*** Opening of Records supplied ***
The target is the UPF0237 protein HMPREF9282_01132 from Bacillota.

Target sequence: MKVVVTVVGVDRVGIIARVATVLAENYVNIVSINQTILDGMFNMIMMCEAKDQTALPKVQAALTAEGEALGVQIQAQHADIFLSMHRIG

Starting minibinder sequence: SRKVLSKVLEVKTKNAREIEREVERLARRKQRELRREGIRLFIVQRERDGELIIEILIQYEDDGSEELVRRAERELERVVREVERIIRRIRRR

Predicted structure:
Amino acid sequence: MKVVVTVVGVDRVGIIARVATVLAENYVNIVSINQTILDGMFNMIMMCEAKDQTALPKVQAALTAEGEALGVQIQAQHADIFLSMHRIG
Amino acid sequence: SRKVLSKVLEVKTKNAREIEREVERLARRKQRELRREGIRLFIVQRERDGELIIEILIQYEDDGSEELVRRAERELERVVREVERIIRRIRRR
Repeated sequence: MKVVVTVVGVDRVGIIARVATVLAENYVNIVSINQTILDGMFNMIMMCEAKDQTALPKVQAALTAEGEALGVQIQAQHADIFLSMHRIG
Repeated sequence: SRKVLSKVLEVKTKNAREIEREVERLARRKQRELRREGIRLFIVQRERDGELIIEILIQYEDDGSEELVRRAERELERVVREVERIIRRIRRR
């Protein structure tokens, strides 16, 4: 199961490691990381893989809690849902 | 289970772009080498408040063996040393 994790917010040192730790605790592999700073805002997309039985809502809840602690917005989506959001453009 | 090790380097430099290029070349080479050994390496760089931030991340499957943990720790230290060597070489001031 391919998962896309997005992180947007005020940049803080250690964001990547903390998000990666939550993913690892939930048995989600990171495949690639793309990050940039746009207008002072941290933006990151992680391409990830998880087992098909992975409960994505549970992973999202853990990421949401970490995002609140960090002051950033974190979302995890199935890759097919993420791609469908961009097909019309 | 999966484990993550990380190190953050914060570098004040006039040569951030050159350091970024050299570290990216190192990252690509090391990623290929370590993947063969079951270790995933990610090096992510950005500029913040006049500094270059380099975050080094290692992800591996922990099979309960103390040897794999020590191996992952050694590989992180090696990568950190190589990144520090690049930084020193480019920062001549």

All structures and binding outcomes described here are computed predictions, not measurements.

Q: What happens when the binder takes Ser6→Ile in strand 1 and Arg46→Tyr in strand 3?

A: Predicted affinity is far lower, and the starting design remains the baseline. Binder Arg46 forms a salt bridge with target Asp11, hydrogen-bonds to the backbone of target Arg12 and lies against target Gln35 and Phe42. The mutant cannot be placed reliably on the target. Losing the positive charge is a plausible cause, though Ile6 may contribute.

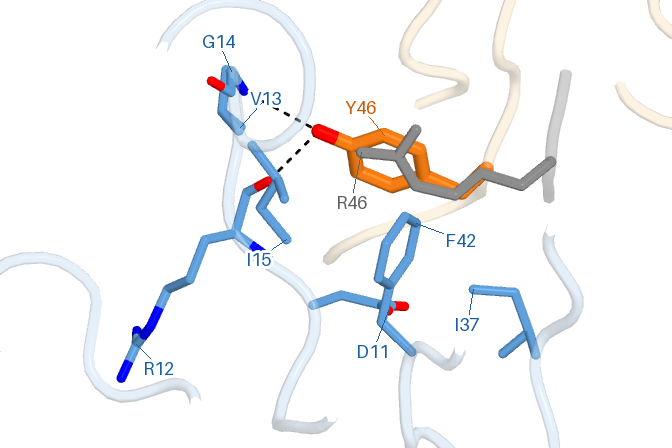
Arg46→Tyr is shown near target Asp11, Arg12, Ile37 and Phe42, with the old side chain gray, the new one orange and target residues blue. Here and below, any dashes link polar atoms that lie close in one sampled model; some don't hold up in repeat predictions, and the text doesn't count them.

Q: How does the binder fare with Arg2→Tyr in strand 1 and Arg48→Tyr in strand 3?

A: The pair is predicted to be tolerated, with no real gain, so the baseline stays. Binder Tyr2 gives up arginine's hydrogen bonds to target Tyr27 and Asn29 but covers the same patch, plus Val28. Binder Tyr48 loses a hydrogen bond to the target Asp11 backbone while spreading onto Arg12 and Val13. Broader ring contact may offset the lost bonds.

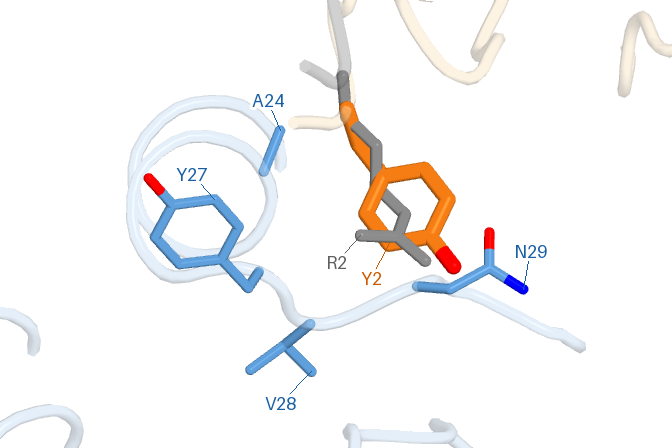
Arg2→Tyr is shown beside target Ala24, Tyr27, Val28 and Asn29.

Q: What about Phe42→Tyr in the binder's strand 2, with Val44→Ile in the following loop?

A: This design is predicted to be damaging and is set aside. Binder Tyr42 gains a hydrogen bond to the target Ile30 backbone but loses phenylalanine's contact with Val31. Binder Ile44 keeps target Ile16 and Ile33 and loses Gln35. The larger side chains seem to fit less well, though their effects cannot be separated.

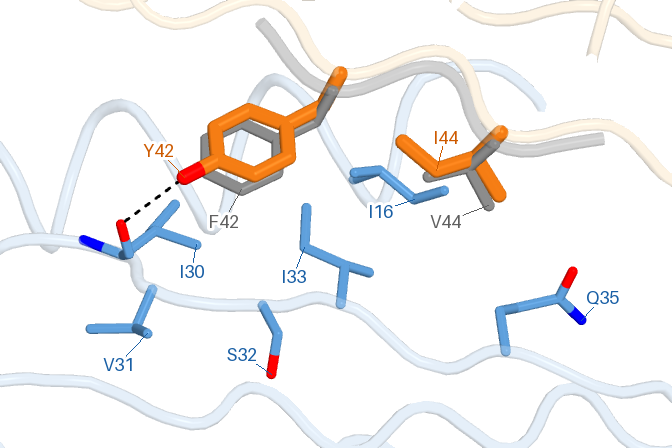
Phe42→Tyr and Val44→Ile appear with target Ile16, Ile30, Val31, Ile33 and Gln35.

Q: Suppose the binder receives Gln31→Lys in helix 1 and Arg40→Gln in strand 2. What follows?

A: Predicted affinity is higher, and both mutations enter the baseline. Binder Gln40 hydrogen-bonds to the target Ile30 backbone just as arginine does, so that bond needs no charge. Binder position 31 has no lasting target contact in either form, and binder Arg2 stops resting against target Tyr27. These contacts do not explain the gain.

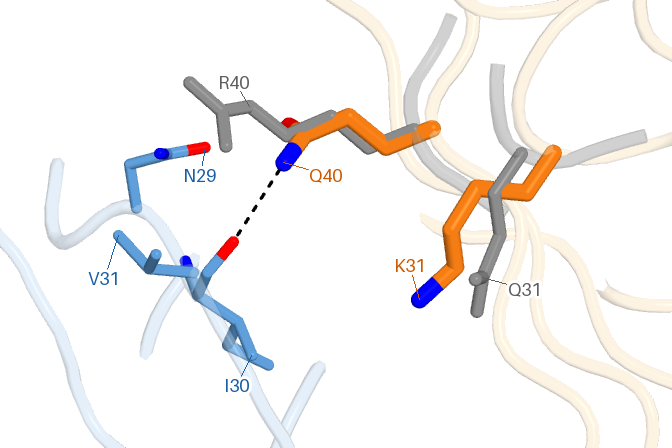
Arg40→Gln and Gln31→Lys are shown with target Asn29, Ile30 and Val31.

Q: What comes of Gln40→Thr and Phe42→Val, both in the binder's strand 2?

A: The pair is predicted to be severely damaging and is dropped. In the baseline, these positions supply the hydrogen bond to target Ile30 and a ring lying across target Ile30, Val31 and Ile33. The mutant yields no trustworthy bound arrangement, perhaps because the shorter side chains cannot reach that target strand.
*** Close of Records supplied ***
Your goal
With the pictures omitted, restate every entry above word for word.

Reply
The target is the UPF0237 protein HMPREF9282_01132 from Bacillota.

Target sequence: MKVVVTVVGVDRVGIIARVATVLAENYVNIVSINQTILDGMFNMIMMCEAKDQTALPKVQAALTAEGEALGVQIQAQHADIFLSMHRIG

Starting minibinder sequence: SRKVLSKVLEVKTKNAREIEREVERLARRKQRELRREGIRLFIVQRERDGELIIEILIQYEDDGSEELVRRAERELERVVREVERIIRRIRRR

Predicted structure:
Amino acid sequence: MKVVVTVVGVDRVGIIARVATVLAENYVNIVSINQTILDGMFNMIMMCEAKDQTALPKVQAALTAEGEALGVQIQAQHADIFLSMHRIG
Amino acid sequence: SRKVLSKVLEVKTKNAREIEREVERLARRKQRELRREGIRLFIVQRERDGELIIEILIQYEDDGSEELVRRAERELERVVREVERIIRRIRRR
Repeated sequence: MKVVVTVVGVDRVGIIARVATVLAENYVNIVSINQTILDGMFNMIMMCEAKDQTALPKVQAALTAEGEALGVQIQAQHADIFLSMHRIG
Repeated sequence: SRKVLSKVLEVKTKNAREIEREVERLARRKQRELRREGIRLFIVQRERDGELIIEILIQYEDDGSEELVRRAERELERVVREVERIIRRIRRR
């Protein structure tokens, strides 16, 4: 199961490691990381893989809690849902 | 289970772009080498408040063996040393 994790917010040192730790605790592999700073805002997309039985809502809840602690917005989506959001453009 | 090790380097430099290029070349080479050994390496760089931030991340499957943990720790230290060597070489001031 391919998962896309997005992180947007005020940049803080250690964001990547903390998000990666939550993913690892939930048995989600990171495949690639793309990050940039746009207008002072941290933006990151992680391409990830998880087992098909992975409960994505549970992973999202853990990421949401970490995002609140960090002051950033974190979302995890199935890759097919993420791609469908961009097909019309 | 999966484990993550990380190190953050914060570098004040006039040569951030050159350091970024050299570290990216190192990252690509090391990623290929370590993947063969079951270790995933990610090096992510950005500029913040006049500094270059380099975050080094290692992800591996922990099979309960103390040897794999020590191996992952050694590989992180090696990568950190190589990144520090690049930084020193480019920062001549």

All structures and binding outcomes described here are computed predictions, not measurements.

Q: What happens when the binder takes Ser6→Ile in strand 1 and Arg46→Tyr in strand 3?

A: Predicted affinity is far lower, and the starting design remains the baseline. Binder Arg46 forms a salt bridge with target Asp11, hydrogen-bonds to the backbone of target Arg12 and lies against target Gln35 and Phe42. The mutant cannot be placed reliably on the target. Losing the positive charge is a plausible cause, though Ile6 may contribute.

Arg46→Tyr is shown near target Asp11, Arg12, Ile37 and Phe42, with the old side chain gray, the new one orange and target residues blue. Here and below, any dashes link polar atoms that lie close in one sampled model; some don't hold up in repeat predictions, and the text doesn't count them.

Q: How does the binder fare with Arg2→Tyr in strand 1 and Arg48→Tyr in strand 3?

A: The pair is predicted to be tolerated, with no real gain, so the baseline stays. Binder Tyr2 gives up arginine's hydrogen bonds to target Tyr27 and Asn29 but covers the same patch, plus Val28. Binder Tyr48 loses a hydrogen bond to the target Asp11 backbone while spreading onto Arg12 and Val13. Broader ring contact may offset the lost bonds.

Arg2→Tyr is shown beside target Ala24, Tyr27, Val28 and Asn29.

Q: What about Phe42→Tyr in the binder's strand 2, with Val44→Ile in the following loop?

A: This design is predicted to be damaging and is set aside. Binder Tyr42 gains a hydrogen bond to the target Ile30 backbone but loses phenylalanine's contact with Val31. Binder Ile44 keeps target Ile16 and Ile33 and loses Gln35. The larger side chains seem to fit less well, though their effects cannot be separated.

Phe42→Tyr and Val44→Ile appear with target Ile16, Ile30, Val31, Ile33 and Gln35.

Q: Suppose the binder receives Gln31→Lys in helix 1 and Arg40→Gln in strand 2. What follows?

A: Predicted affinity is higher, and both mutations enter the baseline. Binder Gln40 hydrogen-bonds to the target Ile30 backbone just as arginine does, so that bond needs no charge. Binder position 31 has no lasting target contact in either form, and binder Arg2 stops resting against target Tyr27. These contacts do not explain the gain.

Arg40→Gln and Gln31→Lys are shown with target Asn29, Ile30 and Val31.

Q: What comes of Gln40→Thr and Phe42→Val, both in the binder's strand 2?

A: The pair is predicted to be severely damaging and is dropped. In the baseline, these positions supply the hydrogen bond to target Ile30 and a ring lying across target Ile30, Val31 and Ile33. The mutant yields no trustworthy bound arrangement, perhaps because the shorter side chains cannot reach that target strand.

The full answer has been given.